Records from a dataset

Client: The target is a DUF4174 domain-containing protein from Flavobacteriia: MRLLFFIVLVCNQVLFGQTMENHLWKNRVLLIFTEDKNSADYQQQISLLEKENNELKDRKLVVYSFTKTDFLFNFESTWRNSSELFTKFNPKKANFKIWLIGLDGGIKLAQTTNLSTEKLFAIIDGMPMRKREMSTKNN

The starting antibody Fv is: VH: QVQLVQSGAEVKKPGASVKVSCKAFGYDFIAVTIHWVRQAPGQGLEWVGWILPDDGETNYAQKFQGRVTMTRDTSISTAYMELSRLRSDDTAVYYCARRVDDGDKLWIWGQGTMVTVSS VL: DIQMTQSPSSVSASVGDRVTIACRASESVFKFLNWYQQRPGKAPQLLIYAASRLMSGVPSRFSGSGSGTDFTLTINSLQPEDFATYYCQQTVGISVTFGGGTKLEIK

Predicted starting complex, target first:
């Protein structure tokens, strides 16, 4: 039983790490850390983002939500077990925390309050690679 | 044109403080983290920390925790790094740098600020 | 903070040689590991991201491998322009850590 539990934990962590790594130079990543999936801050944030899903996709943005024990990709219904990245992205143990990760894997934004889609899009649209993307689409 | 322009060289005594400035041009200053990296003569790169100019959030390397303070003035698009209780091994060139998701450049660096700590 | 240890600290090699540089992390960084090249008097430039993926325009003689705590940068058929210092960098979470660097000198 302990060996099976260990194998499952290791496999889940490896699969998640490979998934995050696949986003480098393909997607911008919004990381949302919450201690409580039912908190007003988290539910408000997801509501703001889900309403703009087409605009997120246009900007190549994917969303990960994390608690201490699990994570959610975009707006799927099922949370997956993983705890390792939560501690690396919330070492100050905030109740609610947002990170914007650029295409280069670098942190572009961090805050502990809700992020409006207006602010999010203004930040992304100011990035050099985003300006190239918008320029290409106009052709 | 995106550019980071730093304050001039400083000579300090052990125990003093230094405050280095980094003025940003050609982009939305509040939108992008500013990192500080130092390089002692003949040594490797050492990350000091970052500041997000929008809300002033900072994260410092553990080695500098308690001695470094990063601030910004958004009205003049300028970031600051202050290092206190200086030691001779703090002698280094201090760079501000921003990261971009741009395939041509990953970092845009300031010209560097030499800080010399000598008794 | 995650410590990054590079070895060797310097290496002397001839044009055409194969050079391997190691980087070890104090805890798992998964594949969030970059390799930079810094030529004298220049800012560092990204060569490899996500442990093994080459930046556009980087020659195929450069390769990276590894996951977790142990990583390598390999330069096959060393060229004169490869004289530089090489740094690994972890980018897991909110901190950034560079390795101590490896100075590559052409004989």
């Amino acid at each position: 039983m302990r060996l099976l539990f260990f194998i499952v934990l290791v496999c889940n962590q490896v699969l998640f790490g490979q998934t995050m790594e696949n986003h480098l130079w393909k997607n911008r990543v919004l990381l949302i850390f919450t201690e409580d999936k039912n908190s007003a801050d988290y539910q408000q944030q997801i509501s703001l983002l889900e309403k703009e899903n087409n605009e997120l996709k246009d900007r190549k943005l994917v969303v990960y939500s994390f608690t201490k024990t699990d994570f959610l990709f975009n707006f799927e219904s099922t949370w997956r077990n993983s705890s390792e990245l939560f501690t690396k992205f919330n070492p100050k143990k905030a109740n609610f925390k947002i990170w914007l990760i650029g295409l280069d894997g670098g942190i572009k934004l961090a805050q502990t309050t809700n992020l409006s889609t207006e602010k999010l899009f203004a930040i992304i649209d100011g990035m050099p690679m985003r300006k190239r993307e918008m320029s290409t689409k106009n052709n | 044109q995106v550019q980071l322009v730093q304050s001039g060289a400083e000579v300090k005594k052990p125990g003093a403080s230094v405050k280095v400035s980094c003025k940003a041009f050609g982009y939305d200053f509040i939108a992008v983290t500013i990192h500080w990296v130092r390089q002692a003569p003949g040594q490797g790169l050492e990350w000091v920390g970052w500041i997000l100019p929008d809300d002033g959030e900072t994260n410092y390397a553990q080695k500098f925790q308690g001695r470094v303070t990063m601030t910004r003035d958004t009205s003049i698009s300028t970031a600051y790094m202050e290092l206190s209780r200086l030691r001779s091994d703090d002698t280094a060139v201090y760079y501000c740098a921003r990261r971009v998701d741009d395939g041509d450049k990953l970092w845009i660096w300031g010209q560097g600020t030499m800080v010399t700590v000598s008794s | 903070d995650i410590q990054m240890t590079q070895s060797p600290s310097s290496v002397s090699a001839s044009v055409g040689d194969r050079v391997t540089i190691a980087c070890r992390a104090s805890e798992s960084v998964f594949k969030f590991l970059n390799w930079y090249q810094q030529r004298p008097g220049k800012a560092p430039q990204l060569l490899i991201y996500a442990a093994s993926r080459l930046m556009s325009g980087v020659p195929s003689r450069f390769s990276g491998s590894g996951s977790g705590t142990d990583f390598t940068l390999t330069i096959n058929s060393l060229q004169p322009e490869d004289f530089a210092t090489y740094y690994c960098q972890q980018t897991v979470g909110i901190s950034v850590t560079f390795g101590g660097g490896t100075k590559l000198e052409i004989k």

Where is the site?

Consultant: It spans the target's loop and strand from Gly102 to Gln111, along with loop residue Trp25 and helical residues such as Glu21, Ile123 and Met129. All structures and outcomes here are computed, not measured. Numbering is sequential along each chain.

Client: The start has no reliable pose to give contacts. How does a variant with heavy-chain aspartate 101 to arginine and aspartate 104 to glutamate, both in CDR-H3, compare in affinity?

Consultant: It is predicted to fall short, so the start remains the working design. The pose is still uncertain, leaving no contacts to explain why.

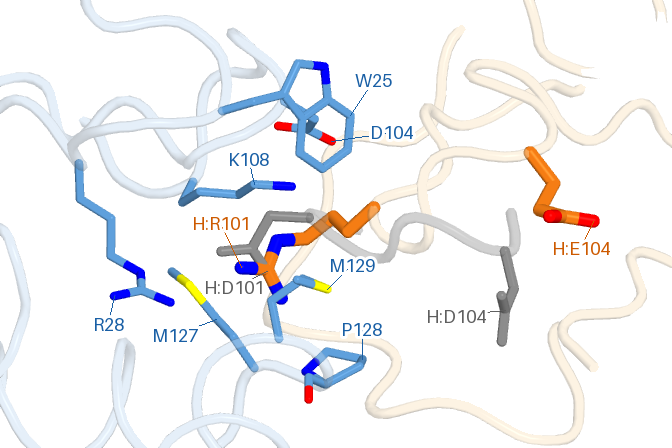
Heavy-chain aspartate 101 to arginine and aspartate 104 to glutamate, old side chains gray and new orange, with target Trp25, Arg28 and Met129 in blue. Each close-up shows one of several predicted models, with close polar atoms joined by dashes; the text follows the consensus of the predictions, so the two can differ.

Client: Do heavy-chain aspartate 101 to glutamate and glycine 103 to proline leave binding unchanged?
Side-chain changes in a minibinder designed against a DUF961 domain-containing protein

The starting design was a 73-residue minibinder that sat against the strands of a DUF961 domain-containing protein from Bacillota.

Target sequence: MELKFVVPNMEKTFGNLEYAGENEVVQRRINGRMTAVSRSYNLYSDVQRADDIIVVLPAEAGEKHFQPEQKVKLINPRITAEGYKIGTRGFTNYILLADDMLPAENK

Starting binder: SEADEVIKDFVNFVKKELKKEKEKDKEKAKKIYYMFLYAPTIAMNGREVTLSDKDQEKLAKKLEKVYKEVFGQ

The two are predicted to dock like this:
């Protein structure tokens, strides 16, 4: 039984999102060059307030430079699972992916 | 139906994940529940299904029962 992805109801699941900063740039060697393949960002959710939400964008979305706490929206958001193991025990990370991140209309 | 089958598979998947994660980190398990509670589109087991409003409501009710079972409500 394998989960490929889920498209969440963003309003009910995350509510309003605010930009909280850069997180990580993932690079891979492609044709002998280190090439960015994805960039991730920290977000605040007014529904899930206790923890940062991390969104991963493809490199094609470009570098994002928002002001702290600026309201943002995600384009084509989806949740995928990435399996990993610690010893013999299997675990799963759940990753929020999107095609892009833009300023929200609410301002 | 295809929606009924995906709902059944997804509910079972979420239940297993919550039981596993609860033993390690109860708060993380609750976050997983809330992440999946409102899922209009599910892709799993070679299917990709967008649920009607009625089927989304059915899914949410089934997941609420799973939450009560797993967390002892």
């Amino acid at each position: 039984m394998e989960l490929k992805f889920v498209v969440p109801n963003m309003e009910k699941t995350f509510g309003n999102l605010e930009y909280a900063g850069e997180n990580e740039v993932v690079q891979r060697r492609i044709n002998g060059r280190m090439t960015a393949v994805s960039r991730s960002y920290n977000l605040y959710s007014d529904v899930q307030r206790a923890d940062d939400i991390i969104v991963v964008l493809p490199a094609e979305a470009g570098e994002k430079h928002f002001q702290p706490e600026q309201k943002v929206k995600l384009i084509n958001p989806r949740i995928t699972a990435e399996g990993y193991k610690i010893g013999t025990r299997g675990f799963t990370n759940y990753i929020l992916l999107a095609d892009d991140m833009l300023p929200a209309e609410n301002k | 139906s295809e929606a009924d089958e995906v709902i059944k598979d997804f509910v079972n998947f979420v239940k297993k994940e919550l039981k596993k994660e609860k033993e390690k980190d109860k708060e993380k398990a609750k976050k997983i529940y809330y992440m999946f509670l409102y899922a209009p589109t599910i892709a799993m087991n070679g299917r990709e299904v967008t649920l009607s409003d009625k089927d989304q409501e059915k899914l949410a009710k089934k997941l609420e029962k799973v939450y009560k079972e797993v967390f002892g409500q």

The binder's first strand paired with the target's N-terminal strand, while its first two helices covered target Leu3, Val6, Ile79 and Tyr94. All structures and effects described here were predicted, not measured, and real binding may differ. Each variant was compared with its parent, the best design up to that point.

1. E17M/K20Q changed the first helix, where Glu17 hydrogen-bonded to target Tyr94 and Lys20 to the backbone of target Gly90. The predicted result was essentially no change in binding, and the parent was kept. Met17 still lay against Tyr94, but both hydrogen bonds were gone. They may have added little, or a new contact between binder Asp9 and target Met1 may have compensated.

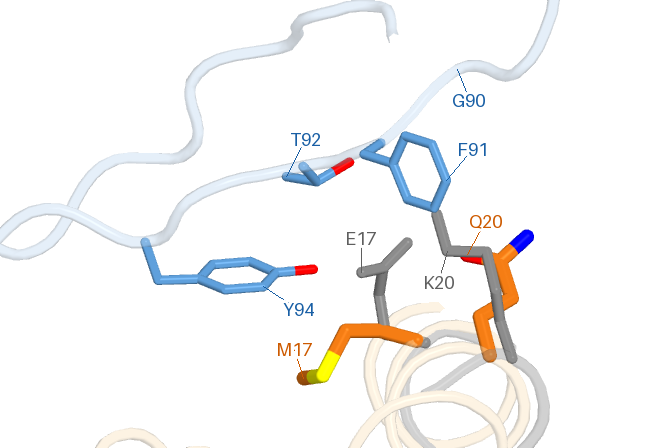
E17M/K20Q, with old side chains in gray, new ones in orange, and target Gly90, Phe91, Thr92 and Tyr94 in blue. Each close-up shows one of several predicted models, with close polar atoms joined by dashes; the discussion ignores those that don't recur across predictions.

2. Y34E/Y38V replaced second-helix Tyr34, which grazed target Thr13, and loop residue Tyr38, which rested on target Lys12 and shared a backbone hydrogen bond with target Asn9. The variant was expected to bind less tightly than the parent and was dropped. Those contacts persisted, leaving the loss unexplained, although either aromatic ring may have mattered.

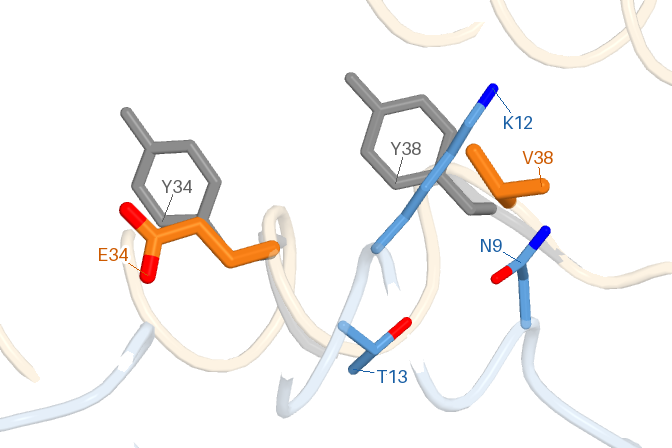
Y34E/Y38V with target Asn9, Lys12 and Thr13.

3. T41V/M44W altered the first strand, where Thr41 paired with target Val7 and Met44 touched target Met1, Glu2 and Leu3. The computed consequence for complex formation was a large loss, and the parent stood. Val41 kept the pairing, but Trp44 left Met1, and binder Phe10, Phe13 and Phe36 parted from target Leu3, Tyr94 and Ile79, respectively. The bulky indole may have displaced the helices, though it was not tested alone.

Action item
Although the records may continue, retype only the lines from the first one through the one containing "Predicted starting complex, target", exactly as they appear.

Answer to this exercise
Client: The target is a DUF4174 domain-containing protein from Flavobacteriia: MRLLFFIVLVCNQVLFGQTMENHLWKNRVLLIFTEDKNSADYQQQISLLEKENNELKDRKLVVYSFTKTDFLFNFESTWRNSSELFTKFNPKKANFKIWLIGLDGGIKLAQTTNLSTEKLFAIIDGMPMRKREMSTKNN

The starting antibody Fv is: VH: QVQLVQSGAEVKKPGASVKVSCKAFGYDFIAVTIHWVRQAPGQGLEWVGWILPDDGETNYAQKFQGRVTMTRDTSISTAYMELSRLRSDDTAVYYCARRVDDGDKLWIWGQGTMVTVSS VL: DIQMTQSPSSVSASVGDRVTIACRASESVFKFLNWYQQRPGKAPQLLIYAASRLMSGVPSRFSGSGSGTDFTLTINSLQPEDFATYYCQQTVGISVTFGGGTKLEIK

Predicted starting complex, target first:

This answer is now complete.